今 月 の こ と ば
2017年07月
神様の訪れ

   インドの信心深いブラーマンは、朝、昼、晩と毎日、隣の神殿へ行って神に供え物を捧げてから、暫く祈りの時間をとる習慣がありました。ある日、彼は熱心に神に「神様、何年も前から私は忠実に、聖なるガンジス川の水で体を清めてから、一日に三回ここに来て、あなたを訪れています。そして来るたびに、私はあなたに供え物を捧げます。ですからお願いです、せめて私の家を訪れてくださいませんか。一度いいですから」と神に願いました。神はブラーマンの祈りに耳を傾け「はい、では必ず、明日あなたの家を訪ねます」と答えました。幸せな気持ちになったブラーマンは、家に早く戻り、自分の家の大掃除をし、壁に宗教的な飾りをかけ、門のところにマンゴーの木の葉っぱのガーランドを飾りました。そして神へご馳走としてテーブルの上に様々な果物や山盛りの甘いケーキを準備し、香りの良い花を活けました。確かに、神を歓迎するために、このブラーマンの用意は完璧でした。

  神が来られる日、朝早く起きた信心深いブラーマンは、自分の家の門の前に立っていました。

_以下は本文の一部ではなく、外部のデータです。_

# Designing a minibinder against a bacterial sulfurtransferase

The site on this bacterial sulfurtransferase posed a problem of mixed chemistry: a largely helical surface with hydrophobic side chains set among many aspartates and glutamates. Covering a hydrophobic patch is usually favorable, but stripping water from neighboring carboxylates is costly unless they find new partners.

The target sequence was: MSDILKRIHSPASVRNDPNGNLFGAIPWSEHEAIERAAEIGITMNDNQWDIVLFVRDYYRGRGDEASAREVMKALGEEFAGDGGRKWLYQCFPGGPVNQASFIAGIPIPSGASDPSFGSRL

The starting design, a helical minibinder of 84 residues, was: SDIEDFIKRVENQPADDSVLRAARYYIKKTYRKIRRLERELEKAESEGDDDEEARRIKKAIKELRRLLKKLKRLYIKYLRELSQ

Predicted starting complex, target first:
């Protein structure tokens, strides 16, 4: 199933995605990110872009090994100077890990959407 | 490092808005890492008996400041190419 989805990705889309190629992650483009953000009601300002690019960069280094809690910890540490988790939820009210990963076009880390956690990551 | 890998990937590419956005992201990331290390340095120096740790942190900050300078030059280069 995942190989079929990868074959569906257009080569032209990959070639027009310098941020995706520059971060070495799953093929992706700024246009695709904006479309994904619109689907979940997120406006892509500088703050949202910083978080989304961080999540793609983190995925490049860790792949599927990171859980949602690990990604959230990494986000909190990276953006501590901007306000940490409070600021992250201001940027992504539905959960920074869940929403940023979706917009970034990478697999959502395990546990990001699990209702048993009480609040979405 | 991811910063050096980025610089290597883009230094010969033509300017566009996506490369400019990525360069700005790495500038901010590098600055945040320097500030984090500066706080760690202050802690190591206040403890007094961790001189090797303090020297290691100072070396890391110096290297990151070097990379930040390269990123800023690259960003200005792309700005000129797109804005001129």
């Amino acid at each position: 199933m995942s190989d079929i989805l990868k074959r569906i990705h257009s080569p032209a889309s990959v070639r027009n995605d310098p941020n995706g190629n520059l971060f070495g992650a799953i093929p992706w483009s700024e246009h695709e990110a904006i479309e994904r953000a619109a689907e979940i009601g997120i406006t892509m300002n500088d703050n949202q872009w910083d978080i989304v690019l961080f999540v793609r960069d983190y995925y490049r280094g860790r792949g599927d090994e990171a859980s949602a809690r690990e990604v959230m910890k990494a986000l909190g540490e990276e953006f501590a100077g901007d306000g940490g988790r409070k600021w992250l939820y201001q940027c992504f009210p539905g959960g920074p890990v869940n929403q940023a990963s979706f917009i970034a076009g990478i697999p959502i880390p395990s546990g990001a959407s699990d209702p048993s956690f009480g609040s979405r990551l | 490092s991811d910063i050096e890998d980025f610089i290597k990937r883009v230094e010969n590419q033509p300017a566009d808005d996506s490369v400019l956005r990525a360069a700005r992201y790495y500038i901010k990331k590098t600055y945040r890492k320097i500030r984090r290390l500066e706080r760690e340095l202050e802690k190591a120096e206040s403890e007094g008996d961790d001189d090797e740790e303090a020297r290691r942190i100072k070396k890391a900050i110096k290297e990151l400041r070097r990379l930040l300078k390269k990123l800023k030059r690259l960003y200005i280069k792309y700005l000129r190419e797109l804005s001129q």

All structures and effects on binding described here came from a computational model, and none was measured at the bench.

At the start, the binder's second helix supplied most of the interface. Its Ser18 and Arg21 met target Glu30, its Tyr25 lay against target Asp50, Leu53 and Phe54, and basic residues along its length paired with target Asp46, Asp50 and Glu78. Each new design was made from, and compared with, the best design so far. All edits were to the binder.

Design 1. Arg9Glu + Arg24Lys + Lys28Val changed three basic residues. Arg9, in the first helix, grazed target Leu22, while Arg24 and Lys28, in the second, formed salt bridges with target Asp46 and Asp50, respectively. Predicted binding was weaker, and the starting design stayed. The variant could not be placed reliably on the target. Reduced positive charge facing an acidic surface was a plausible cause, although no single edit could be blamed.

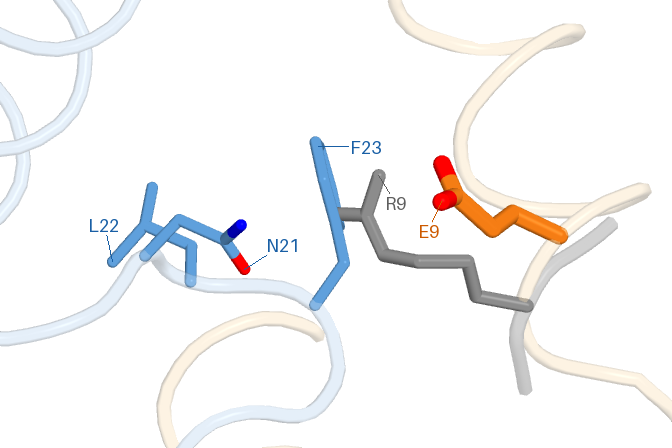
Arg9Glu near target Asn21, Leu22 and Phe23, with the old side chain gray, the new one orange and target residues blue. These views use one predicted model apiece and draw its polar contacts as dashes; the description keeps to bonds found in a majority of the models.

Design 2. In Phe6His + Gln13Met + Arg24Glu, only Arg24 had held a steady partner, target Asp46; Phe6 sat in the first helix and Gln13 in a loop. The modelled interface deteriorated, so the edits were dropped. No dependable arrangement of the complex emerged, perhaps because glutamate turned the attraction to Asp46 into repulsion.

朝の祈りの時間に6~7歳の一人の少年が通り過ぎながら、ブラーマンの家の窓から匂って来る美味しそうな山盛りの甘いケーキを見て「ぼくは、昨日から何も食べていません、ケーキを一つ食べさせてください」と手を出しながら願いました。ブラーマンは「さぁ、さぁ、あっちへ行って。邪魔するな。あれは神のもので、君のためではない」と叫びました。少年が動こうとしなかったので、ブラーマンは怒って箒でこの少年を追い出しました。すると、ちょうどその時、朝の祈りの終わりを告げる神殿の鐘が鳴りました。「神は忙しいので、きっと昼の祈りの時に来られるでしょう」とブラーマンは考えました。朝からずっと立っていたので、足が棒のように疲れ果て、彼は家の前にあるベンチに座りました。

  昼の祈りの時に、汚い服を着た物乞いの人がブラーマンの家に近寄りました。「どうか、神の名によって、私をあわれんで、何か施し物をください」と願いました。ブラーマンは自分の箒を掴んで、それをぐるぐる回しながら 直ぐその物乞いの人を追い出しました。そして彼が立っていた所が汚れてしまったので、大量の水で洗い流しました。すると、ちょうど昼の祈りが終わりを告げる神殿の鐘が鳴りました。そして「きっと、昼間は暑いから、夜涼しくなってから、神は来られるでしょう」とブラーマンは考えました。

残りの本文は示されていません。